The line of the Germans ran to Orjospataka.  A company of soldiers equipped with light arms defended it.  Opposite them the front section on the line Csécsénytető-Havasútja-Rugáttető-Szállás-Radován-Győrötszege, Papszege-Harukály-Hurrogató-Békástöve-Kecskéstető was defended by about two battalions under the command of Colonel Radnóczy.  Disguised batteries placed at Szentmárton, Bákfalva and Csíkszentgyörgy, gave artillery support.  The guns of the armoured train running on the line of Gyimes-Gyergyó-Brassó also provided artillery support.

There was a mobile fight for a few days on the 12 kilometre section between the Aklos Inn and Kati Inn.  It can be proved that the Russians were drunk when they assaulted, otherwise their commanders would not have been able to persuade them to launch an attack.  They fell in piles, but even then they tried to attain the unattainable. The Hungarian units only retreated from there when the danger of being surrounded threatened.
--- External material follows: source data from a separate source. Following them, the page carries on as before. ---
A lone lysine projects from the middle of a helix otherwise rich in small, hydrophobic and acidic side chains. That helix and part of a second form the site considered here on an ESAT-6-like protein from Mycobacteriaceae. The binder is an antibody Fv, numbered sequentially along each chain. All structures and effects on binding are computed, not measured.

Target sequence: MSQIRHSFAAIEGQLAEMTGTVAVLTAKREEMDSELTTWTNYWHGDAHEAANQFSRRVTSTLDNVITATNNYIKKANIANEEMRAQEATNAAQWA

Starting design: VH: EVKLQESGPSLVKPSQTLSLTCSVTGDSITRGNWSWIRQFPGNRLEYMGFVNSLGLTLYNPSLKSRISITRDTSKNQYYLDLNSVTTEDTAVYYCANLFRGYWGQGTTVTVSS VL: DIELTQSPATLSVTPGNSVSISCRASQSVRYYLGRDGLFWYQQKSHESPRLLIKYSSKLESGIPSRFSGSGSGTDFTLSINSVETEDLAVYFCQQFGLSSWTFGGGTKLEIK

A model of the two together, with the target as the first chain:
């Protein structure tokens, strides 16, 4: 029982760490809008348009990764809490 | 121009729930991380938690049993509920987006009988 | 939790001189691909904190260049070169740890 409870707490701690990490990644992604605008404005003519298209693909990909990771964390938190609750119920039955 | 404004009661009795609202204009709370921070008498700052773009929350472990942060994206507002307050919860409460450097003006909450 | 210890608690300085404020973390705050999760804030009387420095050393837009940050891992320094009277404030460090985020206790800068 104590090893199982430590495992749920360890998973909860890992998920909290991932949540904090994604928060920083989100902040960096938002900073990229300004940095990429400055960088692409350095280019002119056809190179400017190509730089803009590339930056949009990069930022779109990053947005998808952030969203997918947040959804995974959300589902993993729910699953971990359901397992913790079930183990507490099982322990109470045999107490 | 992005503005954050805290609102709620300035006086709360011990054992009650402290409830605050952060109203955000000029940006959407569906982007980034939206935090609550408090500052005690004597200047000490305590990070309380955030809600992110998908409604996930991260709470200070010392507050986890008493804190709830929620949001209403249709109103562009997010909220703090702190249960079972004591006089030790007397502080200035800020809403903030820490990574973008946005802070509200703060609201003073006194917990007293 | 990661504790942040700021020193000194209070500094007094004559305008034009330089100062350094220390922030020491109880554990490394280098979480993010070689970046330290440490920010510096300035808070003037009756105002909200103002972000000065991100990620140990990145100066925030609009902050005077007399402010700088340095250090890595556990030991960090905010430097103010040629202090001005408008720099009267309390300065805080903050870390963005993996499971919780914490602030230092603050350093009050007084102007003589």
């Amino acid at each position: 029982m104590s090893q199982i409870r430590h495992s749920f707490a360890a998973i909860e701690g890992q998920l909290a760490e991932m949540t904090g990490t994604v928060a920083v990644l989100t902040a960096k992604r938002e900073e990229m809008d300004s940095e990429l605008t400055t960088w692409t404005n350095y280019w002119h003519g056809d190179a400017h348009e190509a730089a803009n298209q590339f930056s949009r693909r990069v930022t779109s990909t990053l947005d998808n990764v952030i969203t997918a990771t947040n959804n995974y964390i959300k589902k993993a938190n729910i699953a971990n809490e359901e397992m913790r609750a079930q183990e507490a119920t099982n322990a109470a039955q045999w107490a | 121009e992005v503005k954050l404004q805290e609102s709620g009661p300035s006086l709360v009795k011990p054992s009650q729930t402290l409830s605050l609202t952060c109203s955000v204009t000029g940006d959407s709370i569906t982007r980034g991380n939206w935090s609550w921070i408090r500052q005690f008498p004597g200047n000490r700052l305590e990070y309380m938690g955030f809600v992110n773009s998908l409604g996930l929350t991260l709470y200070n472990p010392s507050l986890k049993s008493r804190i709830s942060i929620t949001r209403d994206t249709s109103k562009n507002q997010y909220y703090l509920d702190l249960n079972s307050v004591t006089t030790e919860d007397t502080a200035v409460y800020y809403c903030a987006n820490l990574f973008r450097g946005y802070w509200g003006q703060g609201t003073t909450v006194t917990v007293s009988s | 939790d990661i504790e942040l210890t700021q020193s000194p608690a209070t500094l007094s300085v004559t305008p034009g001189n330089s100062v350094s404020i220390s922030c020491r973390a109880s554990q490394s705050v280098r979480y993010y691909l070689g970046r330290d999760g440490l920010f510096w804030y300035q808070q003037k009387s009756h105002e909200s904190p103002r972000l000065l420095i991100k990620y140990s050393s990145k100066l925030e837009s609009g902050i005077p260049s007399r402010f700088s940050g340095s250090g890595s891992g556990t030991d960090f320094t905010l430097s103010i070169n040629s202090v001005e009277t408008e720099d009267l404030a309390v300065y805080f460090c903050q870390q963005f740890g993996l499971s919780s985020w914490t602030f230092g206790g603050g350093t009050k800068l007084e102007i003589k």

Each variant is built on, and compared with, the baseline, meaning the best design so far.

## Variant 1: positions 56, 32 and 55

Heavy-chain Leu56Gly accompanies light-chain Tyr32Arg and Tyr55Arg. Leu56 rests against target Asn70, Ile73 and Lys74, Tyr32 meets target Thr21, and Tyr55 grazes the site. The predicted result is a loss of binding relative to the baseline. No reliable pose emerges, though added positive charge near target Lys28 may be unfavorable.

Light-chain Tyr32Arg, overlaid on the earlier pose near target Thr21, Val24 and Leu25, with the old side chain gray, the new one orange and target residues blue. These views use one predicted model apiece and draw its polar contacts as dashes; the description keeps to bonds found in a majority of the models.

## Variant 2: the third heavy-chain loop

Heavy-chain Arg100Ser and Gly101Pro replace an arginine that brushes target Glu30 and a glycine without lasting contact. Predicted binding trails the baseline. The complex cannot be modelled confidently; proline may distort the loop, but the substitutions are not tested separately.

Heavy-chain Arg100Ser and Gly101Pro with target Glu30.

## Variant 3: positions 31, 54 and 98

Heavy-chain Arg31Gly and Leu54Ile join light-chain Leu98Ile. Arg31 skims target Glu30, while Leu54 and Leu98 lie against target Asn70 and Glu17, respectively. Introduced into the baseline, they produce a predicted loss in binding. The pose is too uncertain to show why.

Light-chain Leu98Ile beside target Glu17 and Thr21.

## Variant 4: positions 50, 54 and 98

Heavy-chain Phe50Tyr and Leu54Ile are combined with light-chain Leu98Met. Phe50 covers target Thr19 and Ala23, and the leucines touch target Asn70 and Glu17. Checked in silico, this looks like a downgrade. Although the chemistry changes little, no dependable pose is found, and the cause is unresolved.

The valley gets wider from the mouth of the Egerszeg stream, so the Russians drew up across the place called Dranicás to the top of the Leső mountain.  They prepared their artillery emplacement there.  Caterpillars had drawn their guns up.  They could fire at Györötszege, the Rugáttető, the Paphegye and the Kecskéstető from there without difficulty.  Then they were already fighting bush fights, and their advance guards tried to drive a wedge between the Hungarian-German defence lines which were becoming fewer and fewer .

Unfortunately the German air force could not help.  Brassó and Sepsiszentgyörgy were captured, the Hungarian right wing got into danger.  The German and Hungarian forces held on heroically until 27th September, then, gradually giving up the Rugát- Kecskés- Szellő- and Csellengér peaks, they marched towards Székelyudvarhely, giving up by this action the majority of Szekelyföld on 11th September.  (Author’s note: The German “South” Army Group ordered the emptying of the Székelyföld on 10th September.)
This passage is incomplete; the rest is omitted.